天海
てんかい
(1536―1643)
江戸前期の天台宗の僧。慈眼(じげん)大師と号する。陸奥(むつ)国(福島県)会津高田(会津美里(あいづみさと)町)に生まれる。姓は蘆名(あしな)氏。生年には各説があるが、辻善之助(つじぜんのすけ)は『日本仏教史』で、日光東照宮薬師堂法華(ほっけ)万部供養の記録(『孝亮宿禰日次記』)の、1632年(寛永9)97歳説をよりどころとしており、1536年(天文5)説が有力。天海は会津高田稲荷堂(いなりどう)別当(べっとう)の舜海(しゅんかい)に師事し、のち関東から比叡山(ひえいざん)へ遊学して天台宗の教義を修めた。のち故郷の稲荷堂別当となり、1577年(天正5)上野(こうずけ)国(群馬県)世良田(せらだ)長楽寺において春豪(しゅんごう)から天台密教葉上(ようじょう)流を受け、1582年武蔵(むさし)(埼玉県)川越(かわごえ)喜多院(きたいん)に入寺。
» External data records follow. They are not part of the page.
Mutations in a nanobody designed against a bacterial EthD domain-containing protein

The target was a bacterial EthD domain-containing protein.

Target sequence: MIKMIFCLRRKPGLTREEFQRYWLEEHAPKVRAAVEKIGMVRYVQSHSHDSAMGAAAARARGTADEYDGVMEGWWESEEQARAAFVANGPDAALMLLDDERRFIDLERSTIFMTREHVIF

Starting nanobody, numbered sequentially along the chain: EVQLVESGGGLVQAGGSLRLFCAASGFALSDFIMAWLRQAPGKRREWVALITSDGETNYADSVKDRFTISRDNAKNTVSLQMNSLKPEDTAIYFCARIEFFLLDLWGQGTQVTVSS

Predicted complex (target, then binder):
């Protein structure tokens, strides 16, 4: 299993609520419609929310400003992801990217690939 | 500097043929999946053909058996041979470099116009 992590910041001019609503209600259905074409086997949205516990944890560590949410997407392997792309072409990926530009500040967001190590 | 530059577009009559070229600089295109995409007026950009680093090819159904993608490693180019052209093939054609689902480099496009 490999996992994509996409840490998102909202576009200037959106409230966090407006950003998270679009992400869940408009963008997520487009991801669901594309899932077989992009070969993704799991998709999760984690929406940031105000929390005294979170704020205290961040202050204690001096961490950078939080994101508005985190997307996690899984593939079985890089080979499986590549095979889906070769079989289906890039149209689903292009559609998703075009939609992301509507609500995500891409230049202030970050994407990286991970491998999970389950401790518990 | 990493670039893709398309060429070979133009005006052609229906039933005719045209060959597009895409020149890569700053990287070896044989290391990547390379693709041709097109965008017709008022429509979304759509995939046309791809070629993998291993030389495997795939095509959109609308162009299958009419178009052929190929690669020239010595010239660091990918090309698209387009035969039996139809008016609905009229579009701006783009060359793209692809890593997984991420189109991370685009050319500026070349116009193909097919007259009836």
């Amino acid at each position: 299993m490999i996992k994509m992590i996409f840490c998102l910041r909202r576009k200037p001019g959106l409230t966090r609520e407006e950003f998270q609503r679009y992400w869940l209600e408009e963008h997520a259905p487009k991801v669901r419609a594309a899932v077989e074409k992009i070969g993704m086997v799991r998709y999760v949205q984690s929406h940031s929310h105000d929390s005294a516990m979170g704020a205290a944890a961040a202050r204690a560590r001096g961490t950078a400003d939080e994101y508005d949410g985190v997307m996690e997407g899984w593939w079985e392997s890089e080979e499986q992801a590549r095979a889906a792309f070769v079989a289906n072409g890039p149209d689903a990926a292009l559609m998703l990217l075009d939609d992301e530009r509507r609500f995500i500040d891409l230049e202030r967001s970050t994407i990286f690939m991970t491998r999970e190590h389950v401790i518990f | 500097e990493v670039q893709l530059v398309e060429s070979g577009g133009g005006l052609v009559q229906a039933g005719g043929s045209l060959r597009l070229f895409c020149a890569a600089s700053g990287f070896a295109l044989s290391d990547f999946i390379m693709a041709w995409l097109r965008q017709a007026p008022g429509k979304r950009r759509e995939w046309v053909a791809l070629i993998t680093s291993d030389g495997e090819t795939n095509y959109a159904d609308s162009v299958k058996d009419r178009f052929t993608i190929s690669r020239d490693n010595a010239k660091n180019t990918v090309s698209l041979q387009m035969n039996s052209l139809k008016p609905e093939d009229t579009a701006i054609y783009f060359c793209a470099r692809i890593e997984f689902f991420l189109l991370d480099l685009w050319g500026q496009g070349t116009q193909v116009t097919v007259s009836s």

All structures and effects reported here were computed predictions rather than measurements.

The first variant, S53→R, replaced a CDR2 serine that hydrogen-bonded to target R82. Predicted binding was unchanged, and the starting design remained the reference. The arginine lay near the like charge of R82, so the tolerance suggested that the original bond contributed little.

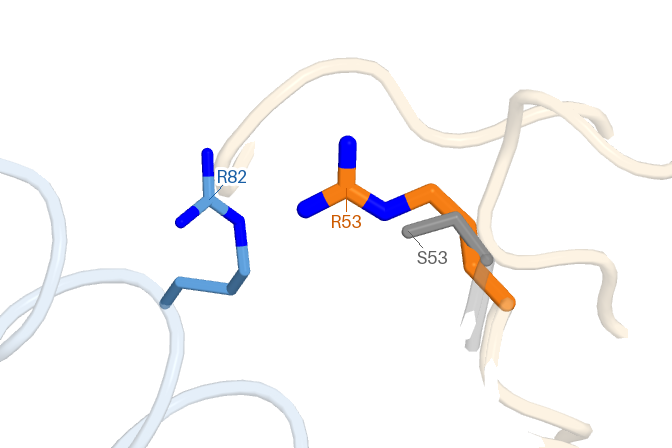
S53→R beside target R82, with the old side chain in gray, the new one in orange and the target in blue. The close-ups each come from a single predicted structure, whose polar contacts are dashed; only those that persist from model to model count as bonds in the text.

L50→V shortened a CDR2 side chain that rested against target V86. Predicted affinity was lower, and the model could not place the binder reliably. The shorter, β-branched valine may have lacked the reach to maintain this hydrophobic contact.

1604年(慶長9)下野(しもつけ)国(栃木県)宗光寺に移る。1607年比叡山東塔南光坊住持となり、天台密教法曼(ほうまん)流を伝え、宮中講師、広学竪義探題(りゅうぎたんだい)などを歴任。1612年ごろ徳川家康(とくがわいえやす)と交わりをもち、駿府(すんぷ)(静岡市)に随従して、論議・法要などを営んだ。大坂夏の陣で勝った家康に天台の法門を伝え、山王一実神道(さんのういちじつしんとう)を伝え、それによって家康没後、東照大権現(だいごんげん)の神号を呈し、日光山に奉安したといわれる。2代将軍徳川秀忠(ひでただ)を庇護(ひご)し、1622年(元和8)江戸府内上野の地を寄せられ、ここに寛永寺を創した。3代家光(いえみつ)もまた天海に帰依(きえ)したという。天海は弟子公海(1607―1695)と天海版一切経(いっさいきょう)を開板したり、兵火で散逸していた天台宗の典籍を収集整理し天海蔵を組織した。そのほか、もっぱら徳川家のために講経祈祷(きとう)を重ね、また、黒衣宰相と称せられるような政務への影響力もあった。寛永(かんえい)20年10月2日寂。108歳であった。
[木内曉央 2017年9月19日]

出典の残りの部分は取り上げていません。